Exercise prompt: Search the material below for the string "loop". Return every line that holds it.

Data provided:
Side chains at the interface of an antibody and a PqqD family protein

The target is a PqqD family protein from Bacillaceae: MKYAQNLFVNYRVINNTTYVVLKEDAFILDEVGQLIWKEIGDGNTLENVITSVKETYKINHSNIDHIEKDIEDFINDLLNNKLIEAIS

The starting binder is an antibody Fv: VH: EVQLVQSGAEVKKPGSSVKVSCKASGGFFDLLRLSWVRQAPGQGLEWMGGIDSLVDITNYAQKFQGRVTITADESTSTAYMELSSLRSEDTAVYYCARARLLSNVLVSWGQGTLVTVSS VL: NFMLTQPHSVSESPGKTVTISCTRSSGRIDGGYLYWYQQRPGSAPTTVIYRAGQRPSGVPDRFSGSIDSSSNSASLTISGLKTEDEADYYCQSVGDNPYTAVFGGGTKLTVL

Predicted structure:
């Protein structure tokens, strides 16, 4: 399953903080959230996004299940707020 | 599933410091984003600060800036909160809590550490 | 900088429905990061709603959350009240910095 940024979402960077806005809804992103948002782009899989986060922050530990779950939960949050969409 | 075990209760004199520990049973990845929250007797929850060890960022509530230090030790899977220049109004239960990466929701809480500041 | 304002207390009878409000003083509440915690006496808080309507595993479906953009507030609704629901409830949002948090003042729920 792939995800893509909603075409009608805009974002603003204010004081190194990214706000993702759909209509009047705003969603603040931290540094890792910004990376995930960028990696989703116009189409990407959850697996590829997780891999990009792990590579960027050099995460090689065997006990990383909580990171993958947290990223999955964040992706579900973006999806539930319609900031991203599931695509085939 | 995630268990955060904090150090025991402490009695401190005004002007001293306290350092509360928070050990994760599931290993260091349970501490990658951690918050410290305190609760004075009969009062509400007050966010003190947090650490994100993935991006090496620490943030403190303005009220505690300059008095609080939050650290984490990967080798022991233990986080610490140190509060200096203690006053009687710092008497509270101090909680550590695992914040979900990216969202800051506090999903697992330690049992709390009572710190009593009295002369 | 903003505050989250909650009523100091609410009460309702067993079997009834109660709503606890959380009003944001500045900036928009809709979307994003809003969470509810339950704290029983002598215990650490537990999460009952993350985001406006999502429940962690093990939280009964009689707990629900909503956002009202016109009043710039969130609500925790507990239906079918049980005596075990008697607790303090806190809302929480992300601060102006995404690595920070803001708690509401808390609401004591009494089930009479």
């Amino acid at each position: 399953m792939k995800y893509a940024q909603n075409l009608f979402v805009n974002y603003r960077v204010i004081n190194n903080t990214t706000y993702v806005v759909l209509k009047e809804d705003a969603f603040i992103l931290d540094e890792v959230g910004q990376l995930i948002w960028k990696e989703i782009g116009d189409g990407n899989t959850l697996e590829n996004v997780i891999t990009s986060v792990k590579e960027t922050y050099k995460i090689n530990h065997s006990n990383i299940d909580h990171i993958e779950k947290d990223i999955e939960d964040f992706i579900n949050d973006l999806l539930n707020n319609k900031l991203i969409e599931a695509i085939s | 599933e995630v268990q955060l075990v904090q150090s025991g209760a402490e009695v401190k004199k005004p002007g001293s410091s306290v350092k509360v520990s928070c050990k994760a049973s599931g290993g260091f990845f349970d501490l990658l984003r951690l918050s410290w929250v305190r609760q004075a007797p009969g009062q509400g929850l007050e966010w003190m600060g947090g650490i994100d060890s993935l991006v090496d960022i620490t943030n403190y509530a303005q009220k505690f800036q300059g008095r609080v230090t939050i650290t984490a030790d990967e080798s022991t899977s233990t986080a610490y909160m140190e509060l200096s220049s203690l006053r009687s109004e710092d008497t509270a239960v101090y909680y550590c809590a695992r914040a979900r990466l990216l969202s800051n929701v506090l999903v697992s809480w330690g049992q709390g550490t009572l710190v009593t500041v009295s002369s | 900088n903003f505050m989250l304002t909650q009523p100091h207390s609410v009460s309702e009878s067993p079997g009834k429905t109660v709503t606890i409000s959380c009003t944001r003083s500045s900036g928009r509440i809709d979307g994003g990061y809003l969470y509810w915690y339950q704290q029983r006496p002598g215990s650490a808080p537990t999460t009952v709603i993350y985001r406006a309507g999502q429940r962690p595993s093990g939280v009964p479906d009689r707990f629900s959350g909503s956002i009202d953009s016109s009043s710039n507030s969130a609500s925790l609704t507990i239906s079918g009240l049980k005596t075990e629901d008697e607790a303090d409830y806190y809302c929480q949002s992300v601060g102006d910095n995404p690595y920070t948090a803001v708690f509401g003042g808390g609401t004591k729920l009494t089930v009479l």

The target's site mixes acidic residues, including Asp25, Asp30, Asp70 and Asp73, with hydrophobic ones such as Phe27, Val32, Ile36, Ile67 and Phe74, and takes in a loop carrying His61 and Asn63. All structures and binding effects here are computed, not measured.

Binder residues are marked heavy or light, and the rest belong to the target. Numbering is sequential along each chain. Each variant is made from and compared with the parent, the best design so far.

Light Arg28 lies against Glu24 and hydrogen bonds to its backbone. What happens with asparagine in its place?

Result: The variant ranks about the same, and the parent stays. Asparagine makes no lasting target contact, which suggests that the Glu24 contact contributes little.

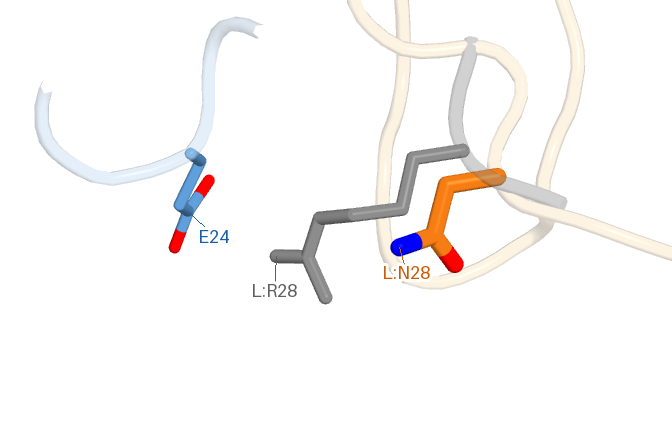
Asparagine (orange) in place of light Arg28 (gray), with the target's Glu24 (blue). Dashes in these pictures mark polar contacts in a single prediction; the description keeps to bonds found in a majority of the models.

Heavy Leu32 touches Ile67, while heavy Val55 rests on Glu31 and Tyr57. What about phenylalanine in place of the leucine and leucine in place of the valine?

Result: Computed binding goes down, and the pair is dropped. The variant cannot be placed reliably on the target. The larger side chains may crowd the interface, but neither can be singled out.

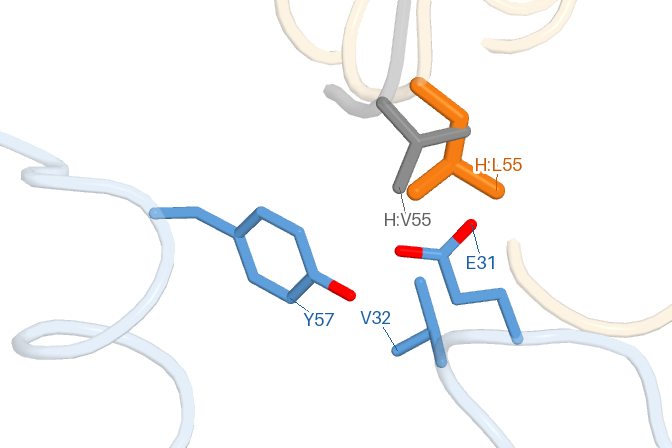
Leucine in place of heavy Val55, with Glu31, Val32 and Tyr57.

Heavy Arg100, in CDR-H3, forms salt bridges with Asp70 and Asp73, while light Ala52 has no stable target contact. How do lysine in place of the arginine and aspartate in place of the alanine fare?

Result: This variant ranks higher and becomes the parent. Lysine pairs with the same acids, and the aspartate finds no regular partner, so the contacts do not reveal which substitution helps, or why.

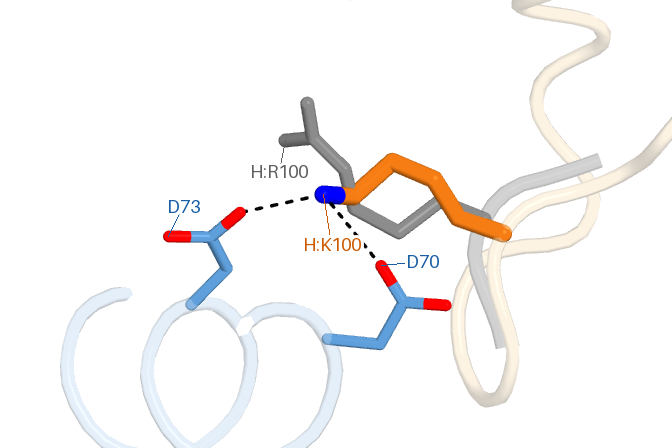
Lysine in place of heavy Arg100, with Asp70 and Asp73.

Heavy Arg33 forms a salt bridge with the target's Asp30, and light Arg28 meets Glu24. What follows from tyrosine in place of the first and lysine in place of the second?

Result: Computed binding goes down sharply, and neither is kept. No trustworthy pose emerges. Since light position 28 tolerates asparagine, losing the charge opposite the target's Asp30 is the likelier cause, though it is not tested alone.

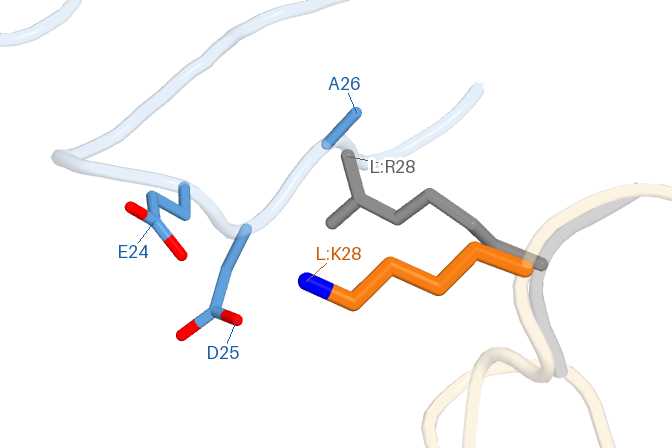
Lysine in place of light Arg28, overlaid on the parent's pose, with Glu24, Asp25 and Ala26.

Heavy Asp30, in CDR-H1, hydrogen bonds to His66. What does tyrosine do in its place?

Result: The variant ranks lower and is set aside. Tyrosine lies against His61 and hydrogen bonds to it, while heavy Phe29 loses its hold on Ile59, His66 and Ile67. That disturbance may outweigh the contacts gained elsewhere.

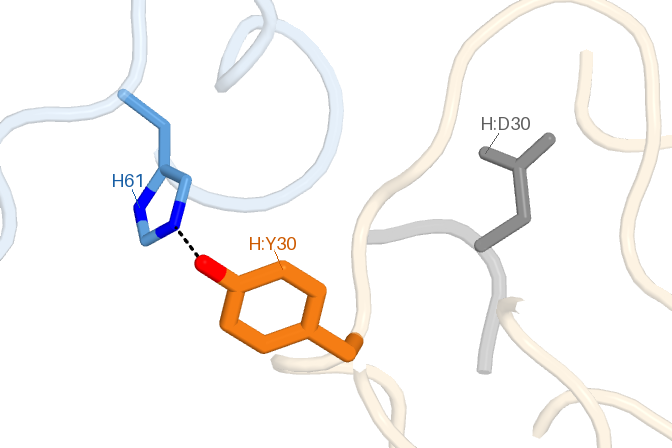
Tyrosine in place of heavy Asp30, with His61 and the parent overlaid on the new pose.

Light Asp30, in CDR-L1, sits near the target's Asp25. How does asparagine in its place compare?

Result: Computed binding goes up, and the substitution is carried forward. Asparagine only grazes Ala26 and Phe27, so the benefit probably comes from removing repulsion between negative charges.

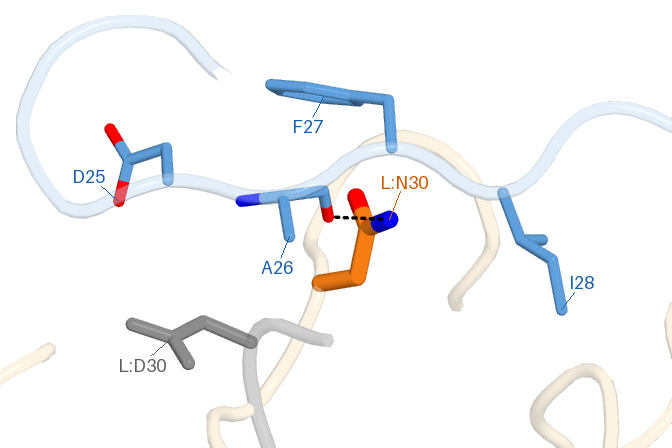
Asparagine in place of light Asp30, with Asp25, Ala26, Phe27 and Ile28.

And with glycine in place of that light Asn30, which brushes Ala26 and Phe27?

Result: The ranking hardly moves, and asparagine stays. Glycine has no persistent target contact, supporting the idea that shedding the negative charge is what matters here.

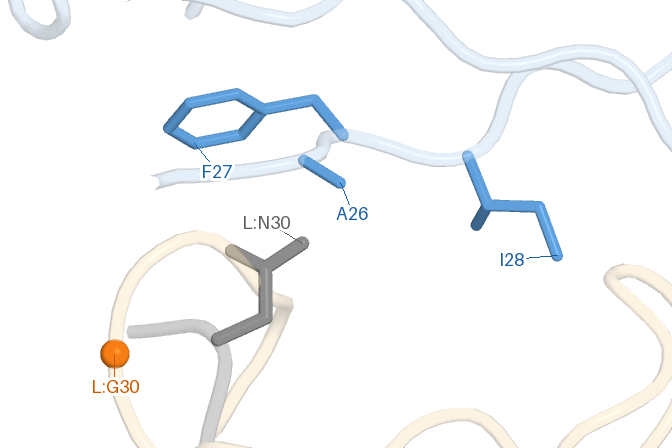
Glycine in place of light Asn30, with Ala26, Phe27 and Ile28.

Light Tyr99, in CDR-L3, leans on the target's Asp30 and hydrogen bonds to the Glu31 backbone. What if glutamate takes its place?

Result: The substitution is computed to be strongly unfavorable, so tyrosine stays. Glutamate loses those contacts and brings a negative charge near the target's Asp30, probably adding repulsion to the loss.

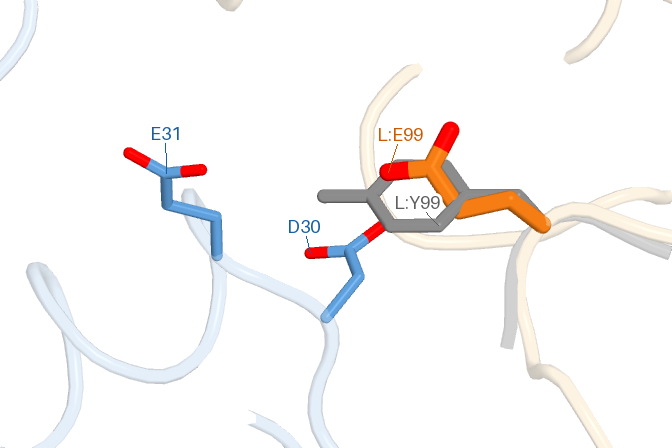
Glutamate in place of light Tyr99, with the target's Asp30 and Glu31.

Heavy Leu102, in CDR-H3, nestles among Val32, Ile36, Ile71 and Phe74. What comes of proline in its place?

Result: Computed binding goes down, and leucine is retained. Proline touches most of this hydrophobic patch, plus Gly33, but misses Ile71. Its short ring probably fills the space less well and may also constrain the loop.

Worked solution:
The target's site mixes acidic residues, including Asp25, Asp30, Asp70 and Asp73, with hydrophobic ones such as Phe27, Val32, Ile36, Ile67 and Phe74, and takes in a loop carrying His61 and Asn63. All structures and binding effects here are computed, not measured.
Result: Computed binding goes down, and leucine is retained. Proline touches most of this hydrophobic patch, plus Gly33, but misses Ile71. Its short ring probably fills the space less well and may also constrain the loop.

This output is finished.